I realized this evening that my rclone to S3 wasn’t working correctly when ZoneMinder was calling it. I still am not sure why, but I fixed it.

rclone sync --fast-list --size-only --skip-links --include $czone/** --log-file $LOGFILE --config /srv/http/rclone.conf /mnt/storage/zoneminder/ s3-test:my-bucket

rclone sync --fast-list --size-only --skip-links --include "$czone/**" --log-file $LOGFILE --config /srv/http/rclone.conf /mnt/storage/zoneminder/ s3-test:my-bucket

ZM calls a unique script for each camera when it’s triggered, which calls a common script that executes rclone. The unique script passes in a single parameter, which I run through case in the common script, to derive a number. That number is $czone. The number represents the specific camera.

When czone is 1, it works fine. When it’s 2 or 3, the ** after $czone became the first directory found in /mnt/storage/zoneminder/2 (or 3). I only found this by using eval echo of the statement.
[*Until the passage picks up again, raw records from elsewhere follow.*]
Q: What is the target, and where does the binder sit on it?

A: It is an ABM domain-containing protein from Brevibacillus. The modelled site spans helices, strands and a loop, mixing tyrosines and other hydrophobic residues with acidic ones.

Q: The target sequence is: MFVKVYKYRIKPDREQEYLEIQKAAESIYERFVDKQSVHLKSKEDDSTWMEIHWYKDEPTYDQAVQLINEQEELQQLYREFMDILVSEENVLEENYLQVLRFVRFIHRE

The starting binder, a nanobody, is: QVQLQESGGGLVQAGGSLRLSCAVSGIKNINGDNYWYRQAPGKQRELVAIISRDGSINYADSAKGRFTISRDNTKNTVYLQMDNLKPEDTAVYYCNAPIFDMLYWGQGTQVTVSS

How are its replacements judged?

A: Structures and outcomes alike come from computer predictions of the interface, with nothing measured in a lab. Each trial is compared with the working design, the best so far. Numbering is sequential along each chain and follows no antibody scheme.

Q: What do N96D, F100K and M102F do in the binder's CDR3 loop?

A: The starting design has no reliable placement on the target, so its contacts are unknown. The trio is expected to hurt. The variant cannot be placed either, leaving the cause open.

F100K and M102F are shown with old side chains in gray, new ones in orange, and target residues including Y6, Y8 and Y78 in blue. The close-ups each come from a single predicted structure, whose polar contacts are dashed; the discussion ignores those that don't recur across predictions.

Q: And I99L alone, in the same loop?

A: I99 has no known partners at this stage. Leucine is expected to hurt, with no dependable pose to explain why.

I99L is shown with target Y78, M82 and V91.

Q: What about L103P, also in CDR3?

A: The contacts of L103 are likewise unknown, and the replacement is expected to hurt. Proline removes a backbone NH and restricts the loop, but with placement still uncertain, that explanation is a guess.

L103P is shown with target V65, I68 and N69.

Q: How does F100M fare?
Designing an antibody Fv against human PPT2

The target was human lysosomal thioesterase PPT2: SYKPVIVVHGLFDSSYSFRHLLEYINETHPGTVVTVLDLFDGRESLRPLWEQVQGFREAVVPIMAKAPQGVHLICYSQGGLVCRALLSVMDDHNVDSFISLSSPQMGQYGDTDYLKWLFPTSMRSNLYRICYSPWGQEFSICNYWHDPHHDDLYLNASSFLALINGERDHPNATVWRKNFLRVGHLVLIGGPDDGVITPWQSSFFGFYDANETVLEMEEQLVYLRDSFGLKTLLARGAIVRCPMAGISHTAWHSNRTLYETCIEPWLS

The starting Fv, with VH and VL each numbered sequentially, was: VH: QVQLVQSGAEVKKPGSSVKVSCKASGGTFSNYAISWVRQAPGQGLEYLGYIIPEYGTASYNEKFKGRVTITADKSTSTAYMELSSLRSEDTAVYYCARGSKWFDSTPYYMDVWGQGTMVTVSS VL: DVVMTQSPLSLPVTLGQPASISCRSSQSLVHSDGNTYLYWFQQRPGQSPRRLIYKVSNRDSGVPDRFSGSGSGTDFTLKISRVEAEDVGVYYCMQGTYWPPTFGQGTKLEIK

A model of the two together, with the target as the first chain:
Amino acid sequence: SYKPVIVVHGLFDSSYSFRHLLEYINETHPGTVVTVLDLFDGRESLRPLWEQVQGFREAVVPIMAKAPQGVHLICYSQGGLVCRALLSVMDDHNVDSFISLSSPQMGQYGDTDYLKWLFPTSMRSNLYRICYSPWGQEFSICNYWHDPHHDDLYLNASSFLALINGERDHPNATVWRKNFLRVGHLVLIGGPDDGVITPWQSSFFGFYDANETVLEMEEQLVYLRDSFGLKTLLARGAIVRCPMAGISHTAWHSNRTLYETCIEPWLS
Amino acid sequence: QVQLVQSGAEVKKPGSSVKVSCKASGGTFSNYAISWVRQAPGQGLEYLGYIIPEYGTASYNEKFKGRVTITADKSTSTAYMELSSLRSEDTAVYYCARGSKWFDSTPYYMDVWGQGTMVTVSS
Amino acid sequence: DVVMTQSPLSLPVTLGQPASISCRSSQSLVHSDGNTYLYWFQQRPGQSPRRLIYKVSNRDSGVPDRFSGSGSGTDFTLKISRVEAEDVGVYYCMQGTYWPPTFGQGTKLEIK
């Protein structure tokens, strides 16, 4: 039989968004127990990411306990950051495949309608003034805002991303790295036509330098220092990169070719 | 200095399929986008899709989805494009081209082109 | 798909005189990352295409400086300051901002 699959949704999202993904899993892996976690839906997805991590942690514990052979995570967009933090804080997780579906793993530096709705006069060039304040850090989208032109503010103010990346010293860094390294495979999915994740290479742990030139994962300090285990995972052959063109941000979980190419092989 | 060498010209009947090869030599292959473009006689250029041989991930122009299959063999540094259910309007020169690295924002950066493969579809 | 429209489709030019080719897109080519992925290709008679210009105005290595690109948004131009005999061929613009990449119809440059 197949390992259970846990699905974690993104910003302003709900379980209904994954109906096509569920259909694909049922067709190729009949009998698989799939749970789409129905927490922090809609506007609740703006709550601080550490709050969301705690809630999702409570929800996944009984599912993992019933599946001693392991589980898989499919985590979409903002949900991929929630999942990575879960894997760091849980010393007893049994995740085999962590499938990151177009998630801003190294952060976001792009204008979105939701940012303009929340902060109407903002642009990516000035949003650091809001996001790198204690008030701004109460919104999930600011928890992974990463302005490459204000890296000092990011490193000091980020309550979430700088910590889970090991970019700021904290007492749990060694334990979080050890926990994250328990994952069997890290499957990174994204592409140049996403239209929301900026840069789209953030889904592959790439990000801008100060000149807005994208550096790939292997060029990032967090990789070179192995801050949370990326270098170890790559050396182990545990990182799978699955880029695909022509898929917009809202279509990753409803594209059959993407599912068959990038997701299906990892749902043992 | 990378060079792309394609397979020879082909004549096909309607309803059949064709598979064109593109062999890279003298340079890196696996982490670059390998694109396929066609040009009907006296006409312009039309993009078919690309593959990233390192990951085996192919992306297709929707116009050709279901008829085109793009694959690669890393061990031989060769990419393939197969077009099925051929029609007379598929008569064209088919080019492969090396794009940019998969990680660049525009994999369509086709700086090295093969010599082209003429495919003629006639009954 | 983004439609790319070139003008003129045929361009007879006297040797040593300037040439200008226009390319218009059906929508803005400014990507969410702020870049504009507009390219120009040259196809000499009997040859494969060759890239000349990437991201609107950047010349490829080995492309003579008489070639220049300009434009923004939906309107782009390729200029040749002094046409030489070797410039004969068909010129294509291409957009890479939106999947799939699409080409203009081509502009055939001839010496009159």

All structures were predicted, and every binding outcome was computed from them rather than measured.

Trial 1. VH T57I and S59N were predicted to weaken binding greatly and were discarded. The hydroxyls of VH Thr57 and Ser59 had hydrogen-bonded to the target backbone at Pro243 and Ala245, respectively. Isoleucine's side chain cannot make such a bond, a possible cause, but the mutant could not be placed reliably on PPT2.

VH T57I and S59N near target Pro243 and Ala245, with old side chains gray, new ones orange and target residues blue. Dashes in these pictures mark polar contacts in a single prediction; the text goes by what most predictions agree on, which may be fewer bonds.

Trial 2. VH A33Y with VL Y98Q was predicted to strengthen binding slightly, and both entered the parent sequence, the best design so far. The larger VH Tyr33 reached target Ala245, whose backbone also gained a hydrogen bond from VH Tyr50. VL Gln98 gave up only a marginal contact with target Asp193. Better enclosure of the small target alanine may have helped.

What is odd is when I run the unique script at the command line, it works fine (with 1, 2, and 3).

Putting quotes around $czone/** makes it work when called from ZoneMinder. Odd.

I’m going to monitor the usage of S3 again since it wasn’t copying 2/3’s of the files.


Without quotes the shell will be interpreting the ** and what results it gives will depend on the current directory.